Objective The aim of this study was to examine the expectations and experiences in women undergoing a caesarean section on maternal request and compare these with women undergoing caesarean section with breech presentation as the indication and women who intended to have vaginal delivery acting as a control group. A second aim was to study whether assisted delivery and emergency caesarean section in the control group affected the birth experience.
Design A prospective group-comparison cohort study.
Setting Danderyd Hospital, Stockholm, Sweden.
Sample First-time mothers (n= 496) were recruited to the study in week 37–39 of gestation and follow up was carried out 3 months after delivery. Comparisons were made between ‘caesarean section on maternal request’, ‘caesarean section due to breech presentation’ and ‘controls planning a vaginal delivery’.
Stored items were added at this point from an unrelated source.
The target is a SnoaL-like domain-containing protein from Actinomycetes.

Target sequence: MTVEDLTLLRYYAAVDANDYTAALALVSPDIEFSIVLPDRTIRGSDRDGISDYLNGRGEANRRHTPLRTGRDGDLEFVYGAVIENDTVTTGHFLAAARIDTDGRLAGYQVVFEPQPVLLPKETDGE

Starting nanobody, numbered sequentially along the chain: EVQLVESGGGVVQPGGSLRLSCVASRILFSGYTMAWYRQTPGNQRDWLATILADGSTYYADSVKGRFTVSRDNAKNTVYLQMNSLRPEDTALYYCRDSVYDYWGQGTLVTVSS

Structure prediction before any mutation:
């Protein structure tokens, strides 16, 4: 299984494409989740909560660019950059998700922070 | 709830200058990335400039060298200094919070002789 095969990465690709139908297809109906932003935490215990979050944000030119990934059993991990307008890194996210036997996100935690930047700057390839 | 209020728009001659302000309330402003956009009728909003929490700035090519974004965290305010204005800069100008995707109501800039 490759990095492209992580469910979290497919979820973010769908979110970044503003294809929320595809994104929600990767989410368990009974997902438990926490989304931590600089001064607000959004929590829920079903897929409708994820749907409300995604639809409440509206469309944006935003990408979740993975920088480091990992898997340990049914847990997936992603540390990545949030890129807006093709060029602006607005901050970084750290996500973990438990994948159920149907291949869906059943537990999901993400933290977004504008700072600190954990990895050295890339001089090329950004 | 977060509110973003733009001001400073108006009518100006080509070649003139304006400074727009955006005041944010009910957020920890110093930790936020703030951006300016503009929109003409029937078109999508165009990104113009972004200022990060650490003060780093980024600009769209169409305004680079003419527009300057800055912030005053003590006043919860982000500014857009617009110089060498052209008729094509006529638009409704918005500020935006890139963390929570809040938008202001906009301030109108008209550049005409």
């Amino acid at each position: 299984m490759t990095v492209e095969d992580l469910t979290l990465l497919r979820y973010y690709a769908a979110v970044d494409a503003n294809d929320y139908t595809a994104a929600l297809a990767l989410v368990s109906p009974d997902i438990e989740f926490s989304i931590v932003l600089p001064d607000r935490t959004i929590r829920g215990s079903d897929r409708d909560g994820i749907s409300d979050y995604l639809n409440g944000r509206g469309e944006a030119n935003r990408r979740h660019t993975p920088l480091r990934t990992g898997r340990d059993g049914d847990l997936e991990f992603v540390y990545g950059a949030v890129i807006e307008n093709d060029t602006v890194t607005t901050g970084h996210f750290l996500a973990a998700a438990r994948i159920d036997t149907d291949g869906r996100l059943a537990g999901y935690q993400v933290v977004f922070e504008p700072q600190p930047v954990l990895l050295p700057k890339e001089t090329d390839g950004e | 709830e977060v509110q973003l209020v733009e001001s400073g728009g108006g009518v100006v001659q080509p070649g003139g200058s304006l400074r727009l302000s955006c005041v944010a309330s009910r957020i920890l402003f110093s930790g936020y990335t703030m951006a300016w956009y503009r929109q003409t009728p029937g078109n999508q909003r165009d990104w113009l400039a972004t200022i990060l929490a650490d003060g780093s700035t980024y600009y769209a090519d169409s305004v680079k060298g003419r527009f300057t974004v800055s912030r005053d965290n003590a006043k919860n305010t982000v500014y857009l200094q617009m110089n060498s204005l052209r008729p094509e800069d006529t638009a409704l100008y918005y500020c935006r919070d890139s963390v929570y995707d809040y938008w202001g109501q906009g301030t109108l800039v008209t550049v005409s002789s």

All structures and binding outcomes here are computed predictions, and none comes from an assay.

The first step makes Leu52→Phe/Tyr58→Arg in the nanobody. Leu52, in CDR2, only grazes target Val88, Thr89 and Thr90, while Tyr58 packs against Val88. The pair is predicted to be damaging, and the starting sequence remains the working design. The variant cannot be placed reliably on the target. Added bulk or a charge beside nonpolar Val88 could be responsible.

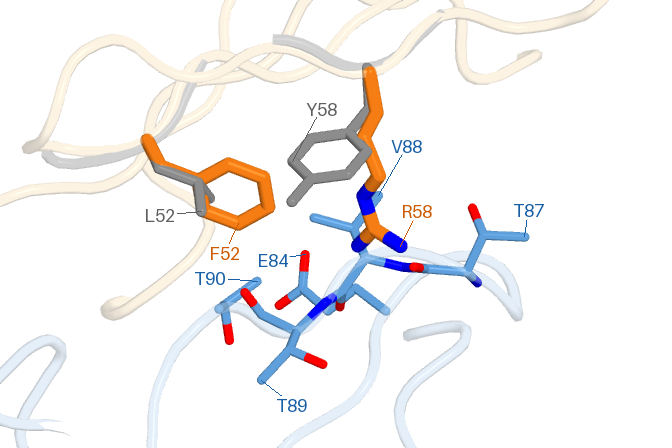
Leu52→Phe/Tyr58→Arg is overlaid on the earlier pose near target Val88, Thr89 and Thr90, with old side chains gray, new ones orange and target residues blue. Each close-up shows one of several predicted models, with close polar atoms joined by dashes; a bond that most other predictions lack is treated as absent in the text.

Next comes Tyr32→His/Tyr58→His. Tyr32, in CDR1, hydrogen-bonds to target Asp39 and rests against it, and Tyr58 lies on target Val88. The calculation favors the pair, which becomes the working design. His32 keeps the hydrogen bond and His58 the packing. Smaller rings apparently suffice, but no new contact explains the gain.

Methods The instrument used was the Wijma Delivery Expectancy/Experience Questionnaire (W-DEQ).
Main outcome measures Expectations prior to delivery and experiences at 3 months after birth.
Results Mothers requesting a caesarean section had more negative expectations of a vaginal delivery (P < 0.001) and 43.4% in this group showed a clinically significant fear of delivery. Mothers in the two groups expecting a vaginal delivery, but having an emergency caesarean section or an assisted vaginal delivery had more negative experiences of childbirth (P < 0.001).
Conclusions Women requesting caesarean section did not always suffer from clinically significant fear of childbirth. The finding that women subjected to complicated deliveries had a negative birth experience emphasises the importance of postnatal support.